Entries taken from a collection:
......

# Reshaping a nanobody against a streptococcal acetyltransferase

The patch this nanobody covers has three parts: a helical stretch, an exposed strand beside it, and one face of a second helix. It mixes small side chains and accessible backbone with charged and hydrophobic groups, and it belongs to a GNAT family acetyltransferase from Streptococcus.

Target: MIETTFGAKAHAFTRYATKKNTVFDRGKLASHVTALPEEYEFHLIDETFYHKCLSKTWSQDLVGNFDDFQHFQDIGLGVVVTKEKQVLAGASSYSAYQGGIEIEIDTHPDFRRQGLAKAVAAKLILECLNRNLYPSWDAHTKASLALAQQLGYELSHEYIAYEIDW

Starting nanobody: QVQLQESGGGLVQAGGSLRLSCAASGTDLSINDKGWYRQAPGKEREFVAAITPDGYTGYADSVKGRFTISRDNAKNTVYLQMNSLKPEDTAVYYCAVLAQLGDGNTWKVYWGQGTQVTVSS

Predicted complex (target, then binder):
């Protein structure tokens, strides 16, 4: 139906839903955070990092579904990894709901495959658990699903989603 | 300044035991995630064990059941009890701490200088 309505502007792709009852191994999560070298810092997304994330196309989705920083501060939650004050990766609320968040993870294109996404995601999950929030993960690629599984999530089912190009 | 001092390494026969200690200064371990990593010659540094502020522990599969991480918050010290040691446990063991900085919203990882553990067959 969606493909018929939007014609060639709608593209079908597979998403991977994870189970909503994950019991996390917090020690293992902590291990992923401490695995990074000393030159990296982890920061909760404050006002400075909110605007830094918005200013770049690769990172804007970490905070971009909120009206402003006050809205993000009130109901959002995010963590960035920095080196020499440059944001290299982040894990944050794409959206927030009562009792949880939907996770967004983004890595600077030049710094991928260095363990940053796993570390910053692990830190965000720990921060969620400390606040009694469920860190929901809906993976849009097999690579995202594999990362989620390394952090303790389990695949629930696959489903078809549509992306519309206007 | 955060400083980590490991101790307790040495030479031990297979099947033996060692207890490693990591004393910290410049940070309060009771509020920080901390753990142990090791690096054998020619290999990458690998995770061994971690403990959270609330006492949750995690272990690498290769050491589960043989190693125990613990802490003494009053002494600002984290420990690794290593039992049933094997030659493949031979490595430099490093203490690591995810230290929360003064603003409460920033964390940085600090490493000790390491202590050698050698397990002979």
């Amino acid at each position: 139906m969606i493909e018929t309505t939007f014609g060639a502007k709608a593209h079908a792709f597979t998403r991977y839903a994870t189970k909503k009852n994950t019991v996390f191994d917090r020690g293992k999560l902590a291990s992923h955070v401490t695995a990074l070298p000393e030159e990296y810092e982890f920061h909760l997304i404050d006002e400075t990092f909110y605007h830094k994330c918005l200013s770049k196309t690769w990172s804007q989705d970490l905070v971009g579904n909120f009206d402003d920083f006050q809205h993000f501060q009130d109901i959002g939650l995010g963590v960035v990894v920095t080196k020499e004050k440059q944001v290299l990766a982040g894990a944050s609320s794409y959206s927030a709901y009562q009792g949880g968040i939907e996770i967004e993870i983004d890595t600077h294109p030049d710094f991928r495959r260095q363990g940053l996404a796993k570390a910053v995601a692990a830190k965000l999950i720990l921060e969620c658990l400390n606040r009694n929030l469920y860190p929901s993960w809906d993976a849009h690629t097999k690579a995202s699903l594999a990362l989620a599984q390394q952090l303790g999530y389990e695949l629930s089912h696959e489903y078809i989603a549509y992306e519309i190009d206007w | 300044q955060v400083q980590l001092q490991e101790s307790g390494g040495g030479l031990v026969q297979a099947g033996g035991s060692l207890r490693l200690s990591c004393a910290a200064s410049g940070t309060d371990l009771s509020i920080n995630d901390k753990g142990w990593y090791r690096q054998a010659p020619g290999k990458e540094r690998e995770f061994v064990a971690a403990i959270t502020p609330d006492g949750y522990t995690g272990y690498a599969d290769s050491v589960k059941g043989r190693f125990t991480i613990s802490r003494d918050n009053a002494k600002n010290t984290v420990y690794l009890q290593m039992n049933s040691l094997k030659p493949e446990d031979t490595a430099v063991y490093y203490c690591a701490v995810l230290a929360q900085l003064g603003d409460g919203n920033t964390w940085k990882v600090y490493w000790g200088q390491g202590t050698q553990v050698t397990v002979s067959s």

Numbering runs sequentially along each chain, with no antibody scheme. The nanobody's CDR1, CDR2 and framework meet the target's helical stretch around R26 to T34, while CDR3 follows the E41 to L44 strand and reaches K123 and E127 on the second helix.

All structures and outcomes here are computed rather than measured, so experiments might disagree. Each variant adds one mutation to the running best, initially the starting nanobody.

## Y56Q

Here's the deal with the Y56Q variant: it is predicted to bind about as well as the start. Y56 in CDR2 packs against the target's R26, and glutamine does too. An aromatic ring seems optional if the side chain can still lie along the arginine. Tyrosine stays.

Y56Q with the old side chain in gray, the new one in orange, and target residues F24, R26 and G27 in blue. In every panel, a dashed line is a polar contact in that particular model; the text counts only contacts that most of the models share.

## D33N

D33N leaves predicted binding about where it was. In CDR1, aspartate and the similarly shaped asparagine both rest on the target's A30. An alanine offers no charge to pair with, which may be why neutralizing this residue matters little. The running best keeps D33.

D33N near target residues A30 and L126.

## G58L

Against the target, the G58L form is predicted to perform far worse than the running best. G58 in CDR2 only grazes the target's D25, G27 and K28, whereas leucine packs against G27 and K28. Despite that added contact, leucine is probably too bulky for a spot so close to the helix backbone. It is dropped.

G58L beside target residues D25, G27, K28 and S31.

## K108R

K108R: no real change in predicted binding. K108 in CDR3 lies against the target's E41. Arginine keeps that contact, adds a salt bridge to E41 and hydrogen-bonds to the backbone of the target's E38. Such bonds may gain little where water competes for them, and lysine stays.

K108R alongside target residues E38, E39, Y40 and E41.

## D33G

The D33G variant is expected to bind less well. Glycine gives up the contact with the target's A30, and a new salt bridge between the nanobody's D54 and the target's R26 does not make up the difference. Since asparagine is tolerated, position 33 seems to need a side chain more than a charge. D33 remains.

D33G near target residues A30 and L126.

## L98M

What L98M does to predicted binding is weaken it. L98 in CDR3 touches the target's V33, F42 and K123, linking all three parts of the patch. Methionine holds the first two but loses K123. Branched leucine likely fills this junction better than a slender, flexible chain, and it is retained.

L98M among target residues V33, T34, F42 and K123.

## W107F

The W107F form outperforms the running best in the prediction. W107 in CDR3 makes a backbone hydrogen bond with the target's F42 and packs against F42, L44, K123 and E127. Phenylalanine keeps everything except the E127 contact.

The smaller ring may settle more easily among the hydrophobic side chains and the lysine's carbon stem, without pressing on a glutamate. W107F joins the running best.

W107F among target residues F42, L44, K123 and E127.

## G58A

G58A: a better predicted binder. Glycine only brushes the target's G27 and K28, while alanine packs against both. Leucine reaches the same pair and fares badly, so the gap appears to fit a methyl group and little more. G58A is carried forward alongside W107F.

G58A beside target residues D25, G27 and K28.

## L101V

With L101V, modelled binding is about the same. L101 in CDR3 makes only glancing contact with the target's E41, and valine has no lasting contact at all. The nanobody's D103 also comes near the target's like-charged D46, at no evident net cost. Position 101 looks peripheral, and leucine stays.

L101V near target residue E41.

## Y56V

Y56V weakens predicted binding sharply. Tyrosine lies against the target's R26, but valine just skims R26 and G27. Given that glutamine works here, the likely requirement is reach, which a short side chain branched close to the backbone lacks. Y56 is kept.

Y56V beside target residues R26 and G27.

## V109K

......

Your task » Search the entries for the word "reaches" and copy every line that has it.

Response below »
Numbering runs sequentially along each chain, with no antibody scheme. The nanobody's CDR1, CDR2 and framework meet the target's helical stretch around R26 to T34, while CDR3 follows the E41 to L44 strand and reaches K123 and E127 on the second helix.
G58A: a better predicted binder. Glycine only brushes the target's G27 and K28, while alanine packs against both. Leucine reaches the same pair and fares badly, so the gap appears to fit a methyl group and little more. G58A is carried forward alongside W107F.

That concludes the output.